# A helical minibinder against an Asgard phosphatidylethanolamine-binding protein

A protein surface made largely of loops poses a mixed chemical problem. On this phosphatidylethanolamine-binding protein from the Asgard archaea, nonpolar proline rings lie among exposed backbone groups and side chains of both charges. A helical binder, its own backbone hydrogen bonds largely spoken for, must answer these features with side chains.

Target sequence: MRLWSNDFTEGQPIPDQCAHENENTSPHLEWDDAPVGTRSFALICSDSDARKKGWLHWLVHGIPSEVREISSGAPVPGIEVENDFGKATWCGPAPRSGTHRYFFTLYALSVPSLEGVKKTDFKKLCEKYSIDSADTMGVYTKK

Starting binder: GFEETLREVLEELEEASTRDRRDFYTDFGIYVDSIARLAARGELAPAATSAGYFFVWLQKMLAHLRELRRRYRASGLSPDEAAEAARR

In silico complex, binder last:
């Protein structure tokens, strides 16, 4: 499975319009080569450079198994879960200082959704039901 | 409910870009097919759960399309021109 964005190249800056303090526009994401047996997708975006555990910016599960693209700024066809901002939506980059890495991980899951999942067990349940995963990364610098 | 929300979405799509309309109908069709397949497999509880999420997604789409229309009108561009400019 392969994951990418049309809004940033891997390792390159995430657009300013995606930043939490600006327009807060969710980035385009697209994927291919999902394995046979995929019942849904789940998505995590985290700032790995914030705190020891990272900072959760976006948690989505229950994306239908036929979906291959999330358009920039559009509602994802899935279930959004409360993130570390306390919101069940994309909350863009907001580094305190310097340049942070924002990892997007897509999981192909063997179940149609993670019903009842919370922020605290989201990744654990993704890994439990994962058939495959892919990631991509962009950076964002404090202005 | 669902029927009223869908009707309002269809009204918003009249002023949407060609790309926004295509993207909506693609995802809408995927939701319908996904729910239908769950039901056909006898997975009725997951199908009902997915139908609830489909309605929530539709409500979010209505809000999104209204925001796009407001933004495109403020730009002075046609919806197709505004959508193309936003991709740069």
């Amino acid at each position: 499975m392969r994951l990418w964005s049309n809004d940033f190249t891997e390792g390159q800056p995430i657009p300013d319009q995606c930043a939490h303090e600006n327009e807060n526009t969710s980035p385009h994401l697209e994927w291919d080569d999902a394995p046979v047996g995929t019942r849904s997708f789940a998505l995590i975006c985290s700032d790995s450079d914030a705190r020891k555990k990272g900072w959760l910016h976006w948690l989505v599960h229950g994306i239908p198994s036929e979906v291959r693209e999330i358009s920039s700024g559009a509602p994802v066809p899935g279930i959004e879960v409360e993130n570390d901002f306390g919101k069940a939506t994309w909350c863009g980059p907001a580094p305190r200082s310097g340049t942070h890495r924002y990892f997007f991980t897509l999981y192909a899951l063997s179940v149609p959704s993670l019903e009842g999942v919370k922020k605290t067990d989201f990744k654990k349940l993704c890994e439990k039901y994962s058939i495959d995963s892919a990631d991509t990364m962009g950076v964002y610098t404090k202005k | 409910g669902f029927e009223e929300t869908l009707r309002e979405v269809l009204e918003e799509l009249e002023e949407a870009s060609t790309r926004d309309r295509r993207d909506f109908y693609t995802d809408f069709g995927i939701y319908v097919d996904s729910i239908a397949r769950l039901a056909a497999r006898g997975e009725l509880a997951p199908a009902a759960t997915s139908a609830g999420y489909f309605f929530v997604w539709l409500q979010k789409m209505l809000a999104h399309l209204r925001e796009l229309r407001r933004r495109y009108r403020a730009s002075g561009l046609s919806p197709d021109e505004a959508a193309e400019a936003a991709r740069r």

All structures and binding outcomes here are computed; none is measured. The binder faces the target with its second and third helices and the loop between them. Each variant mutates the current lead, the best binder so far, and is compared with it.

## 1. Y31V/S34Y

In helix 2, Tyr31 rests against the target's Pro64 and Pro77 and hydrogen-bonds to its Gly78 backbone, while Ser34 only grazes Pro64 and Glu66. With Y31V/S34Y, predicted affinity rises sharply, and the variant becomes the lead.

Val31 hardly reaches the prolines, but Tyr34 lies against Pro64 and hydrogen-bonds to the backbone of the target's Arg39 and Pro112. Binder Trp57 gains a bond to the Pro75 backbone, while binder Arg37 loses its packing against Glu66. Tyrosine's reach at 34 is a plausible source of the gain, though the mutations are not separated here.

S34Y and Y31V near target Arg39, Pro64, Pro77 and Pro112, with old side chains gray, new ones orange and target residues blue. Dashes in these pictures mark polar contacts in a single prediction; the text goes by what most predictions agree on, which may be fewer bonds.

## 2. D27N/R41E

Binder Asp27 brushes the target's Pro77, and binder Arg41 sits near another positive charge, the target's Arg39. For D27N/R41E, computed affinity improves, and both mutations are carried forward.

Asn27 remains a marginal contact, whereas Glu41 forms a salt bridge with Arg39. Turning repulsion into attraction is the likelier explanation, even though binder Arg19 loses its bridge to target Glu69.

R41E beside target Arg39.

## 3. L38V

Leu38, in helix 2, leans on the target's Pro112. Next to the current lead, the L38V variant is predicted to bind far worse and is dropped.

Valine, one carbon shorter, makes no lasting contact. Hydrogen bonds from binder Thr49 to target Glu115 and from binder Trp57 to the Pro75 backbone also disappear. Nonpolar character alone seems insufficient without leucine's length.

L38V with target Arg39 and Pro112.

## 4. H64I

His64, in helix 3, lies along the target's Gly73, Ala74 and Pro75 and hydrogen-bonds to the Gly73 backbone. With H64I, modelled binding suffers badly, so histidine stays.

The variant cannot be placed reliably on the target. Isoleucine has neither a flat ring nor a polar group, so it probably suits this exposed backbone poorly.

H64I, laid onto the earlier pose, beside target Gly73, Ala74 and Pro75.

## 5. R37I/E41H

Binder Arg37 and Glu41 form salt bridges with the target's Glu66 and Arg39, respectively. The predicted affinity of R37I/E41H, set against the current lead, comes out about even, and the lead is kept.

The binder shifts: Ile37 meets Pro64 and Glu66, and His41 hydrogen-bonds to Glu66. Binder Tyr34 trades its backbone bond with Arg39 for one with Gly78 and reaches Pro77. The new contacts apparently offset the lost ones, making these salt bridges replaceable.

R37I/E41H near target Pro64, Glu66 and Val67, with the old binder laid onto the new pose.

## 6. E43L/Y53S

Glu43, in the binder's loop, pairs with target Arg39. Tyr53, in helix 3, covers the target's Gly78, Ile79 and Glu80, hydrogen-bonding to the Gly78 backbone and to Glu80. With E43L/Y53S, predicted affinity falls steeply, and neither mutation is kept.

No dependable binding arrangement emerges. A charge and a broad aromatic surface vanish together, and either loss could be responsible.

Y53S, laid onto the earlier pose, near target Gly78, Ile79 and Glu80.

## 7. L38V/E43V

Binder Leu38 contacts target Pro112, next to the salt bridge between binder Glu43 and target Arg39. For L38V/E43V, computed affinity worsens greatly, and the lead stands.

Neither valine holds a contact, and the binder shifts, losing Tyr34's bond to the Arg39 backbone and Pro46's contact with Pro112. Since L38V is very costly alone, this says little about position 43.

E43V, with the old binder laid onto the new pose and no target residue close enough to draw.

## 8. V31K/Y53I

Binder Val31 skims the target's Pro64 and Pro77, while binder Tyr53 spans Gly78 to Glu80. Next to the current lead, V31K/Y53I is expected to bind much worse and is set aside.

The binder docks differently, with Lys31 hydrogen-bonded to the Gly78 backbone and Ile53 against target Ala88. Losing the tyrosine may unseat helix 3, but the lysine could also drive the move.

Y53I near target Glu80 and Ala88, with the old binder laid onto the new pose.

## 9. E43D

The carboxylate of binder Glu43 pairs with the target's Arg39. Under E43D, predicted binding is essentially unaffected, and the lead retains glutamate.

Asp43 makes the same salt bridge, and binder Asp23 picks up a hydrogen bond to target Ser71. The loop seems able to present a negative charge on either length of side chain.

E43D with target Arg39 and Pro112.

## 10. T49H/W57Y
------------------------------------------------
_TASK INSTRUCTIONS_. Lines from the beginning of the data above through the line containing "In silico complex, binder" are to be returned exactly, and no others.

_REPLY TO THE EXERCISE_.
# A helical minibinder against an Asgard phosphatidylethanolamine-binding protein

A protein surface made largely of loops poses a mixed chemical problem. On this phosphatidylethanolamine-binding protein from the Asgard archaea, nonpolar proline rings lie among exposed backbone groups and side chains of both charges. A helical binder, its own backbone hydrogen bonds largely spoken for, must answer these features with side chains.

Target sequence: MRLWSNDFTEGQPIPDQCAHENENTSPHLEWDDAPVGTRSFALICSDSDARKKGWLHWLVHGIPSEVREISSGAPVPGIEVENDFGKATWCGPAPRSGTHRYFFTLYALSVPSLEGVKKTDFKKLCEKYSIDSADTMGVYTKK

Starting binder: GFEETLREVLEELEEASTRDRRDFYTDFGIYVDSIARLAARGELAPAATSAGYFFVWLQKMLAHLRELRRRYRASGLSPDEAAEAARR

In silico complex, binder last:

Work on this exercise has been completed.